As I fabricated it to #139 I found another Kpop album: BTS's Dear Yourself: Her. Two spots upwardly at #137 by the way? Air conditioning/DC'southward Back in Black. The other BTS album in this chart is beingness beaten by a classic rock album that came out almost twoscore years agone, and in a week when none of their members even died.

You lot know what I didn't run across though?

Girl'southward Generation, EXO, BTOB, Blackpink, or Twice.  So where's this "Explosion"?  Seems more similar a minor bottle rocket going off during a massive fireworks display of North American pop and hip-hop.

"Kpop" isn't #1, a few hardcore, very mouthy fans have made it seem like it is fifty-fifty though Kpop basically sucks.  They're the ones who are buying it and listening to it calendar week 1, but regular music listeners aren't picking up the slack the next week or the week afterward that like they do with all the aforementioned popular and hip-hop songs that stick effectually the charts for months.

Drake's "God's Plan" is STILL in the summit 10, and "Nice For What" is back at #1. THAT is popularity, when people are still listening to your music weeks, months after it came out, and it continues to gain a new audience from more casual listeners.

And don't think for a 2nd Billboard is "bias". Information technology'south all merely numbers. If Kanye can put out an album with very little hype (compared to his concluding album) and have every song chart on the Hot 100 (likely almost entirely based on streams), it stands to reason that if K-Pop is so popular in the US, more songs would be charting. But they aren't, and the reason is simple: considering more people are listening to the other 100 songs on the nautical chart.

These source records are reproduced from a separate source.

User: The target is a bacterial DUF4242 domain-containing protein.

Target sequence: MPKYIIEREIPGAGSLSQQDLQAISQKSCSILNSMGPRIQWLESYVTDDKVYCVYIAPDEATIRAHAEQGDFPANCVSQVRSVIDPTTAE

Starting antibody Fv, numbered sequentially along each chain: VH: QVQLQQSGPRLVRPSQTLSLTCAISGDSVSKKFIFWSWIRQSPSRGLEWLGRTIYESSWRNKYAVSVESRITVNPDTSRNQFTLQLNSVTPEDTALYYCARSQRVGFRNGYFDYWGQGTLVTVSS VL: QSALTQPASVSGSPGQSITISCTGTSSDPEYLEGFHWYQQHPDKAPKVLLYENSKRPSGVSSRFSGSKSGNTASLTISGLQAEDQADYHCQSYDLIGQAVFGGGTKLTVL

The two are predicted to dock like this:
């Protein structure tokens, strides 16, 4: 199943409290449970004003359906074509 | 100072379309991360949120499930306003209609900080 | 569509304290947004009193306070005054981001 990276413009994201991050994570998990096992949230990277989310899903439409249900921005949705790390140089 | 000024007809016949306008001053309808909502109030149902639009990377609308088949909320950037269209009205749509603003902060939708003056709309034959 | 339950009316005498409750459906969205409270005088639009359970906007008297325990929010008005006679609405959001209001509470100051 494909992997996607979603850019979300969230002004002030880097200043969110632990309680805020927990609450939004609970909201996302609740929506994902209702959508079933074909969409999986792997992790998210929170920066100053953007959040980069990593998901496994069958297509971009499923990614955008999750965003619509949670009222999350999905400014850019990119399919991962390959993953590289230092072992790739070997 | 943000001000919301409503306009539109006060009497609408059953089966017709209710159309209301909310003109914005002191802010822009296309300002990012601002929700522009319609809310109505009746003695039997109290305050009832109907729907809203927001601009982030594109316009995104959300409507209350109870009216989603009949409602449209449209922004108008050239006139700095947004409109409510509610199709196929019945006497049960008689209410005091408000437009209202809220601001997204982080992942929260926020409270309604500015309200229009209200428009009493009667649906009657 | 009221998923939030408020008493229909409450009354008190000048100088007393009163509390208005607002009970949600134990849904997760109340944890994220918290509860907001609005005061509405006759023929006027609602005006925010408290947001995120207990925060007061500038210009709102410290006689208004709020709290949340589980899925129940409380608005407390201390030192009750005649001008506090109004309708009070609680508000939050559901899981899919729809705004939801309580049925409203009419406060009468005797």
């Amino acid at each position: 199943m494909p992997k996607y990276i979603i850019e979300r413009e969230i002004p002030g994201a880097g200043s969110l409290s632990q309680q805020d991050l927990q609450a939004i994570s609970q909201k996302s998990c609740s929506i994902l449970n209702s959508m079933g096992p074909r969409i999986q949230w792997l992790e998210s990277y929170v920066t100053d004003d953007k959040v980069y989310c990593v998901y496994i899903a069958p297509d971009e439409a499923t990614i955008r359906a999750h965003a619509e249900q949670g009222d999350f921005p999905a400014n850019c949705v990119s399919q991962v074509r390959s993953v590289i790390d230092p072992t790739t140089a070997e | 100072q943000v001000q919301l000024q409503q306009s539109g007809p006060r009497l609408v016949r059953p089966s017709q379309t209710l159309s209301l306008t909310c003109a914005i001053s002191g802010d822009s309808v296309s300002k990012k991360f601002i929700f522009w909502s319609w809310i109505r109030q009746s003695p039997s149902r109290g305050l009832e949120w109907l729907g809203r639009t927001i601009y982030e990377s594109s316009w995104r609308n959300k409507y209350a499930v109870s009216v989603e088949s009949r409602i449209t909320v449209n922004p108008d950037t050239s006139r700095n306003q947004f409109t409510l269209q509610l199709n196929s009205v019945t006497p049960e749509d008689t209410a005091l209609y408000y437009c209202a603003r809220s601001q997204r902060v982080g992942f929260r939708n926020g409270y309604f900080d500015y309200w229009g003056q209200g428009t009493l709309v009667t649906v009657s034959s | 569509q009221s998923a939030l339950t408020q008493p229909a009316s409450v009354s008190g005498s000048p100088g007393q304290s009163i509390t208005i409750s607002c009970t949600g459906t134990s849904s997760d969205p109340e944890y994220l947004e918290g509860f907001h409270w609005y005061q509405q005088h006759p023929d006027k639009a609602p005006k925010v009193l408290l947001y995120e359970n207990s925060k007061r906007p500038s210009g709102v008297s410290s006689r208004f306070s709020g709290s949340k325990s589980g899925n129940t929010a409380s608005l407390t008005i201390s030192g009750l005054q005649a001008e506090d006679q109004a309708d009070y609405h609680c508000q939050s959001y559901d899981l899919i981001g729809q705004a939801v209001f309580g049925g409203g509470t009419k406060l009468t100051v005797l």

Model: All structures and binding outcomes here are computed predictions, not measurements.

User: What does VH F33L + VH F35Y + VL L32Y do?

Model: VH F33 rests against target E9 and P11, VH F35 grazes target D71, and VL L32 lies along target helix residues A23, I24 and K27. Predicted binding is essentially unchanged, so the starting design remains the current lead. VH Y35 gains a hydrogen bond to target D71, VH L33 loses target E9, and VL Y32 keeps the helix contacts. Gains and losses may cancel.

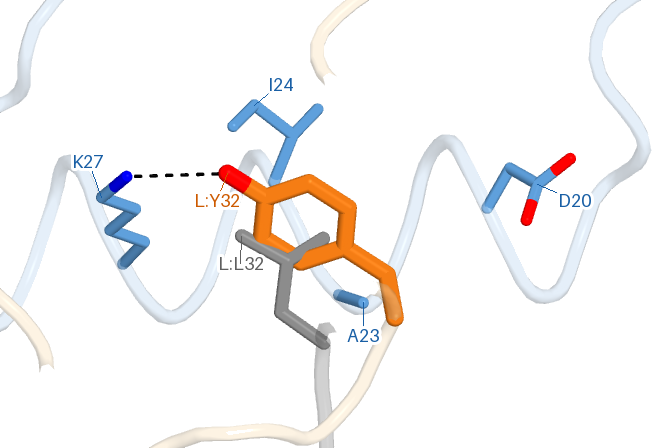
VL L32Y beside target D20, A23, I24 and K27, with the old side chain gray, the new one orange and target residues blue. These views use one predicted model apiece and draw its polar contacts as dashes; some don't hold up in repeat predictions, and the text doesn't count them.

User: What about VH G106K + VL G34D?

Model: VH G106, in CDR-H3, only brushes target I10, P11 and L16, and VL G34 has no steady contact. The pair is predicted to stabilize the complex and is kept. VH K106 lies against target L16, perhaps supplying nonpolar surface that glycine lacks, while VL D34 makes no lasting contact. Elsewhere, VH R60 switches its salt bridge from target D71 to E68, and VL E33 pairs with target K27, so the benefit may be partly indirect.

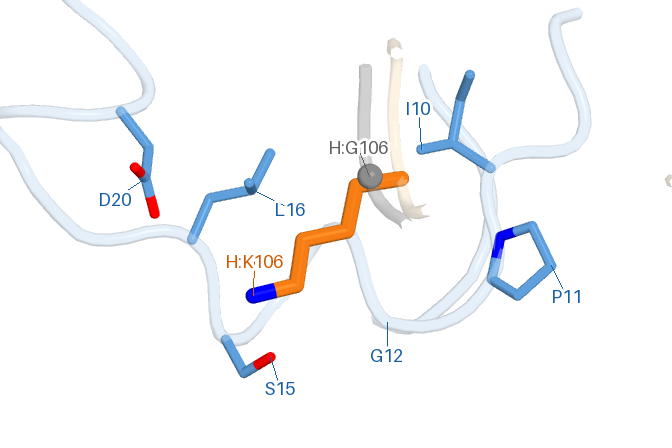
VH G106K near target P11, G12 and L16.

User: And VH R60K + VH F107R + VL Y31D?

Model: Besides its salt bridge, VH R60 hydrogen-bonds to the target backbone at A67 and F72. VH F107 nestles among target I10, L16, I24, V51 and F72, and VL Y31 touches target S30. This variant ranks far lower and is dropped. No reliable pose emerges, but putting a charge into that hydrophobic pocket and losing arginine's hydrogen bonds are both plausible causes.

So, despite the Guardian's claims, I don't call back Americans are going to take to take an Introduction to Korean form to exist able to listen to the radio whatsoever time shortly.

There's no takeover, the Korean invasion is like the British Invasion if the Beatles showed up, the few hundred girls screaming at the drome were the only people who bought their music, everyone considered those girls weird nerds, and no other British bands ever reached the same level of popularity as American groups.  In other words, information technology's basically the exact opposite of the British Invasion in every single way.

NOTE: Buckley at to the lowest degree understands that all the things he likes aren't actually pop, and never volition be.